## Directions
In the listing below, please print the line that contains "D60->I beside target R33." and every line that follows it, exactly.

## Material for the task
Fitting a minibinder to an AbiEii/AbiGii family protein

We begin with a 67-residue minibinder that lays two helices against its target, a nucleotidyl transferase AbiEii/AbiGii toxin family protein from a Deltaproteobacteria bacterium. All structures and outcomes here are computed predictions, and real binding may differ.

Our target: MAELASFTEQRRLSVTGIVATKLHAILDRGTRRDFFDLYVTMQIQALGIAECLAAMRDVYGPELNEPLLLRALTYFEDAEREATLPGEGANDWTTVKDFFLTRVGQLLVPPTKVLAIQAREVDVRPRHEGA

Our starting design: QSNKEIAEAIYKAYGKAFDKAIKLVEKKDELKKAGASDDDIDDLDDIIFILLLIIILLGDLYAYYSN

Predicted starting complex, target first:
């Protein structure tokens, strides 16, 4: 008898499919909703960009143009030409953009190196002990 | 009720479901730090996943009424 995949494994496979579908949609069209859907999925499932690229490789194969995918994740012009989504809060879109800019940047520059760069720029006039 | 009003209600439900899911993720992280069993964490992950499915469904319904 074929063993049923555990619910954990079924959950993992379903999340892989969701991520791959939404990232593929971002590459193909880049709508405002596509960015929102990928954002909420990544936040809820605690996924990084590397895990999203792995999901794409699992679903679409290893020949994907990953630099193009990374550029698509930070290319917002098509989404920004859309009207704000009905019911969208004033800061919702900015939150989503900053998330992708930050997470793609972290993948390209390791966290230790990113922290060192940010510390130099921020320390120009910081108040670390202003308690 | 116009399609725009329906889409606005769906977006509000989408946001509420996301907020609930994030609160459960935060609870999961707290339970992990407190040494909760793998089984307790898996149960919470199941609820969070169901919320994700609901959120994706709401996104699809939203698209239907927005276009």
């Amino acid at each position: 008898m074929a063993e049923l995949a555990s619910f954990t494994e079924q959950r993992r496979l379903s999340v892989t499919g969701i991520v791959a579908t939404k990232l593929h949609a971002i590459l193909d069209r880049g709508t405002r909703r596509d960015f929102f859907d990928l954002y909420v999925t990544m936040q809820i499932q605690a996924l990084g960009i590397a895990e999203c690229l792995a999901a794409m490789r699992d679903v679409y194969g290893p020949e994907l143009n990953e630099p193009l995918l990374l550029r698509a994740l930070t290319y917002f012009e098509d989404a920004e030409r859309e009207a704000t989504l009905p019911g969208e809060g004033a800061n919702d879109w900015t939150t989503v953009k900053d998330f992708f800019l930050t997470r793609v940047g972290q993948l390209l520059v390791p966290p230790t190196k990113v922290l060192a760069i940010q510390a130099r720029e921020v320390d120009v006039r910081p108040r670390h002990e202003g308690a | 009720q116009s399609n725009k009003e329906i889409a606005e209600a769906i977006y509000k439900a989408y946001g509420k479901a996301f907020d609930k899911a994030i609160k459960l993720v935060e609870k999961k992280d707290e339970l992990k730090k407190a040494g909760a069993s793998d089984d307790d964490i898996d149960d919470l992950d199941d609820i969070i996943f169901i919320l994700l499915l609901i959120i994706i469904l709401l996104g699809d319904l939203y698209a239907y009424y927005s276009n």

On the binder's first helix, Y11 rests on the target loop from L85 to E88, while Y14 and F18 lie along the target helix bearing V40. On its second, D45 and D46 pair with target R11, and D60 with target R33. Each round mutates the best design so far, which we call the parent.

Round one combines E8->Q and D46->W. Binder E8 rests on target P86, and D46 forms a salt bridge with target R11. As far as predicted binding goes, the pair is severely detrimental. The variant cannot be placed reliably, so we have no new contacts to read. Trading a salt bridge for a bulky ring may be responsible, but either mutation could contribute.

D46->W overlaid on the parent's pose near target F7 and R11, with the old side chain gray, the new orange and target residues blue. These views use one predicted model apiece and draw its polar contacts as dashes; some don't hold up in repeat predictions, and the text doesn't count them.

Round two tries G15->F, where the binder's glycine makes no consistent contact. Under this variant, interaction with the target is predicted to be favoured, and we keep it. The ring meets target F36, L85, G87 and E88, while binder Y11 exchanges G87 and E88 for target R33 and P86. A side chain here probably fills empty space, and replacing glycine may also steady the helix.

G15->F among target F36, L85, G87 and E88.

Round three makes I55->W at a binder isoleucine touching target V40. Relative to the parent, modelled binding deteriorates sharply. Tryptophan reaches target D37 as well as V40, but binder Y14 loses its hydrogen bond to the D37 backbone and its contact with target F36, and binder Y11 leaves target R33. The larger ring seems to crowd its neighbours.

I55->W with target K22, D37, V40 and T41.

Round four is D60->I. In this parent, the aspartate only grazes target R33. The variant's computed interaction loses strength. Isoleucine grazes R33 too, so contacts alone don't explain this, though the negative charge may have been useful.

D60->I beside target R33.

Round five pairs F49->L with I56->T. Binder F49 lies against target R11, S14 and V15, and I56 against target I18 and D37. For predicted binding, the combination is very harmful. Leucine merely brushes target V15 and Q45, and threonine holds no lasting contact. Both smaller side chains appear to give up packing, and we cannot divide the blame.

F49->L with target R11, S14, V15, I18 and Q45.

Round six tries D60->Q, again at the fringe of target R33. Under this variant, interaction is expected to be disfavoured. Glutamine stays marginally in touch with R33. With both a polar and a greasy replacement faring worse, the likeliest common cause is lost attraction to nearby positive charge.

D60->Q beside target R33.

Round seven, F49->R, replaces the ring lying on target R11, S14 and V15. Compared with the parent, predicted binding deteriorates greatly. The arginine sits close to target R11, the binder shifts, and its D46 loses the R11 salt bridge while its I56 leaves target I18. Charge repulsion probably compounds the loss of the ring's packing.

## Result for this task
D60->I beside target R33.

Round five pairs F49->L with I56->T. Binder F49 lies against target R11, S14 and V15, and I56 against target I18 and D37. For predicted binding, the combination is very harmful. Leucine merely brushes target V15 and Q45, and threonine holds no lasting contact. Both smaller side chains appear to give up packing, and we cannot divide the blame.

F49->L with target R11, S14, V15, I18 and Q45.

Round six tries D60->Q, again at the fringe of target R33. Under this variant, interaction is expected to be disfavoured. Glutamine stays marginally in touch with R33. With both a polar and a greasy replacement faring worse, the likeliest common cause is lost attraction to nearby positive charge.

D60->Q beside target R33.

Round seven, F49->R, replaces the ring lying on target R11, S14 and V15. Compared with the parent, predicted binding deteriorates greatly. The arginine sits close to target R11, the binder shifts, and its D46 loses the R11 salt bridge while its I56 leaves target I18. Charge repulsion probably compounds the loss of the ring's packing.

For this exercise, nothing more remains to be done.